WORK INSTRUCTION: A single number is the answer here: how many lines below include "helix"?

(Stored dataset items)
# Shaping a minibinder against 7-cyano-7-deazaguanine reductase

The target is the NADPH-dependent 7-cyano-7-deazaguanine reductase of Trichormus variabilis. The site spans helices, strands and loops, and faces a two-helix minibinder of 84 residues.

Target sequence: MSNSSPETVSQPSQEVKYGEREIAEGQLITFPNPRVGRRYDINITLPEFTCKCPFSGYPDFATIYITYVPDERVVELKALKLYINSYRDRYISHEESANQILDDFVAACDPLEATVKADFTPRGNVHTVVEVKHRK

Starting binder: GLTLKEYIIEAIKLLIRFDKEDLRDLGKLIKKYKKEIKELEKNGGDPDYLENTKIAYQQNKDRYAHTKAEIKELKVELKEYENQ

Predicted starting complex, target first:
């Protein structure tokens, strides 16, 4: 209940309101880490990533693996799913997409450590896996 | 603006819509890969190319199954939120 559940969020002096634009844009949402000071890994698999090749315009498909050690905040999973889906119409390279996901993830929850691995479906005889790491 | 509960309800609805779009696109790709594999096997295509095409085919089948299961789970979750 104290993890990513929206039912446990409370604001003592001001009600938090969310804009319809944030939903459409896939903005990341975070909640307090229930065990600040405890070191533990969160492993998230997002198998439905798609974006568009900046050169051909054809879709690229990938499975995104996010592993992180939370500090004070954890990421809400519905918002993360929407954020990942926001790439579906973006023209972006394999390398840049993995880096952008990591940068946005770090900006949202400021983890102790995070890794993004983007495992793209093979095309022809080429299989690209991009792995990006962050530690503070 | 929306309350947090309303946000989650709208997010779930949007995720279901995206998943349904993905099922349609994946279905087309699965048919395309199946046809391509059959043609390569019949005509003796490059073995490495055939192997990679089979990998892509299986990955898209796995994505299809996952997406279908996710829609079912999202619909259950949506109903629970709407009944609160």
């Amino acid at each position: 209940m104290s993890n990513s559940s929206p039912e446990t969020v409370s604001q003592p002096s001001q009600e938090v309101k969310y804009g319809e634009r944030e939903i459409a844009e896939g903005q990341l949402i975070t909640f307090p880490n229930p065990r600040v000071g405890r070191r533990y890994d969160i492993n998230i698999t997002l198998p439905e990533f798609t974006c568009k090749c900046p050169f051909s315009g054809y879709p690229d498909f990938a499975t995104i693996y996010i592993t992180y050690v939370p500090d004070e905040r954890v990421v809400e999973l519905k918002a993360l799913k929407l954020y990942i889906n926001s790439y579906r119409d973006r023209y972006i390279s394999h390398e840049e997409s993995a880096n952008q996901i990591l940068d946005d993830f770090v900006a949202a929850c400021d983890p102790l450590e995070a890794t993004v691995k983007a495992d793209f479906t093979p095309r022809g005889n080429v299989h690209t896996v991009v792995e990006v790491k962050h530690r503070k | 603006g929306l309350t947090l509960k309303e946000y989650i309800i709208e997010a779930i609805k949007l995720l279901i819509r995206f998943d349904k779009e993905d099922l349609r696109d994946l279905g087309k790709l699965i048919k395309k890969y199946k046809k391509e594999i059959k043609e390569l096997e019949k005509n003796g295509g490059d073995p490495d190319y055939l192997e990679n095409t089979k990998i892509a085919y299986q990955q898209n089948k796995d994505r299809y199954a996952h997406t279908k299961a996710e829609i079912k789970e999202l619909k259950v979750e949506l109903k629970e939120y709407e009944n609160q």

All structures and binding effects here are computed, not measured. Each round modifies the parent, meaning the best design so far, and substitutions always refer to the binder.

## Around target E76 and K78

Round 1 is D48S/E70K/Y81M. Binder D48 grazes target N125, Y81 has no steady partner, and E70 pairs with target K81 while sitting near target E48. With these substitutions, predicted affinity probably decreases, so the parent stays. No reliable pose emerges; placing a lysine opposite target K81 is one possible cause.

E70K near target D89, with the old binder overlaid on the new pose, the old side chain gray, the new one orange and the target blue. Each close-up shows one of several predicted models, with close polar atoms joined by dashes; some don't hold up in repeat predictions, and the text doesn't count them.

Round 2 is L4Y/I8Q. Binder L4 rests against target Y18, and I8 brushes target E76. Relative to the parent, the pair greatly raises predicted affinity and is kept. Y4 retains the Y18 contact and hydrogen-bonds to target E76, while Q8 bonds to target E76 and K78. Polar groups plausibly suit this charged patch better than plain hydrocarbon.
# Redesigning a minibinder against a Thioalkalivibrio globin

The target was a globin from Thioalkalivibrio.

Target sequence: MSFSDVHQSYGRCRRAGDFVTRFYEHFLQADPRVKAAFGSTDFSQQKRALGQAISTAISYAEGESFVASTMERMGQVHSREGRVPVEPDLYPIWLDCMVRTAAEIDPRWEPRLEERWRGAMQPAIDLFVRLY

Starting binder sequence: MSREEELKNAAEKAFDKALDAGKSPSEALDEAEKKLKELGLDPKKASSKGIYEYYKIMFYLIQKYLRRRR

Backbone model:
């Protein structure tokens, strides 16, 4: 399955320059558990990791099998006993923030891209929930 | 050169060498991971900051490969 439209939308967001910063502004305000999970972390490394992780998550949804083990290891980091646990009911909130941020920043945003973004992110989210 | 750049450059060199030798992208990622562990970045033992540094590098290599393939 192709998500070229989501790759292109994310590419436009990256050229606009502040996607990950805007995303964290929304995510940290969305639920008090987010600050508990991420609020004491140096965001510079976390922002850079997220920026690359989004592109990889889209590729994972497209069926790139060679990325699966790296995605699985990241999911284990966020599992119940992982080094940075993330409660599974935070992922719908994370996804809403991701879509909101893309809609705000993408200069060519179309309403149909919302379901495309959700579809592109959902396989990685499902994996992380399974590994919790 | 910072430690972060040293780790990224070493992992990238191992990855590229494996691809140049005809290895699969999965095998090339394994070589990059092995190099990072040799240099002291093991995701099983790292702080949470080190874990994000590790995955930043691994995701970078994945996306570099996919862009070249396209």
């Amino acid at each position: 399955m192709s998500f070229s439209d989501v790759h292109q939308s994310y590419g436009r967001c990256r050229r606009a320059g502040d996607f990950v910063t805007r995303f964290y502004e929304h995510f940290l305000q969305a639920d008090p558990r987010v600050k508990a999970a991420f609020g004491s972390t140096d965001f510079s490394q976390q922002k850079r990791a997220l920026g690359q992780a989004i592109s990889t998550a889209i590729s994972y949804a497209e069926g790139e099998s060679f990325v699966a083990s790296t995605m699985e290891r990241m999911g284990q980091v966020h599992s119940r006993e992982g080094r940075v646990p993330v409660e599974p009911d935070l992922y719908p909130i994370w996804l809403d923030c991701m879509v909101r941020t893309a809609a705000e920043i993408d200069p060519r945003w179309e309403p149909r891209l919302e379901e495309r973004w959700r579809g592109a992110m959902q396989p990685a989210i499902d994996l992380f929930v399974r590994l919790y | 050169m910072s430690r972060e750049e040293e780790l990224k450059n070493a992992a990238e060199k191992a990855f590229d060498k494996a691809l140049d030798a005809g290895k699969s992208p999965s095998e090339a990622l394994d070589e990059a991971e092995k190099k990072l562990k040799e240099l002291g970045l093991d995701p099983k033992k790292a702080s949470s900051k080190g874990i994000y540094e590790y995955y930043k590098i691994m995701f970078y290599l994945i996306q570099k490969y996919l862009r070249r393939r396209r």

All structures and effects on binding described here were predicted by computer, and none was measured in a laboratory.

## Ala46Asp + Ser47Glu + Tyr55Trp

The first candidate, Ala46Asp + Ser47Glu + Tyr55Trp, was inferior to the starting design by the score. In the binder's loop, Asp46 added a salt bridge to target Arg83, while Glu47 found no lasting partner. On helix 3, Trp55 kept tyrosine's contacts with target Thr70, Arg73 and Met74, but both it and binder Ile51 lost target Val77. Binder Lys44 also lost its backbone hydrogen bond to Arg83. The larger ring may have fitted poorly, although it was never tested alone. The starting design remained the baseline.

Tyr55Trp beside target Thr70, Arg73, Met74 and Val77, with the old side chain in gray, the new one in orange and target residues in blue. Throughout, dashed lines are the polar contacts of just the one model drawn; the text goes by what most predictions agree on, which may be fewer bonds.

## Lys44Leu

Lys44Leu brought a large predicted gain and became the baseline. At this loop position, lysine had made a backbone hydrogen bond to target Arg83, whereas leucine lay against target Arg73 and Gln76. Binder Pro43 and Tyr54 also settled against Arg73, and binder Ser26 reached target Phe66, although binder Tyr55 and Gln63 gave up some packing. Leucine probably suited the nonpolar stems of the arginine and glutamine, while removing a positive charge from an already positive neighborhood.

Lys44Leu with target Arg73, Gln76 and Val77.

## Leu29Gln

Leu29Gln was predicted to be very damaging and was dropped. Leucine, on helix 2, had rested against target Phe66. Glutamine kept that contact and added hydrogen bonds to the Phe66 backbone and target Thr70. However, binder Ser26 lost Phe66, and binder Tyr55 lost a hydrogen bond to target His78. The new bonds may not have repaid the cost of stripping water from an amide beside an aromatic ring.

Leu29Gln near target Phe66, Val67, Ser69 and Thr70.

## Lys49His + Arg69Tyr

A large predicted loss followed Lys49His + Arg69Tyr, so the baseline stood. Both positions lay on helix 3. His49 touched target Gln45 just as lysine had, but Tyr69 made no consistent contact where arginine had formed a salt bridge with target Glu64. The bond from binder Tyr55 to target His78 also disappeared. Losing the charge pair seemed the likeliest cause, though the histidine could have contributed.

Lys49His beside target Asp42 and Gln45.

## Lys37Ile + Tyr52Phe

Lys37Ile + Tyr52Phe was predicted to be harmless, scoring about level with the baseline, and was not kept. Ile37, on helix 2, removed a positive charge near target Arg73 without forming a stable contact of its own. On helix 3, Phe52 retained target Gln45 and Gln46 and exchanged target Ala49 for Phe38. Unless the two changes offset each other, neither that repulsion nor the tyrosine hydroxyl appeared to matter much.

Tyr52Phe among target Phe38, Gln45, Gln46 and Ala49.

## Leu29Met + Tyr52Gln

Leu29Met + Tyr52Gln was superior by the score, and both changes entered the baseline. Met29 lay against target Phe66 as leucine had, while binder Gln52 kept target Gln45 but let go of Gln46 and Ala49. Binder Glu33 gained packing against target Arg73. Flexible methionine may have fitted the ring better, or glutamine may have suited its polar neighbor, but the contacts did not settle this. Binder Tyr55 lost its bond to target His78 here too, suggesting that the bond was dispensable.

EXERCISE SOLUTION: 5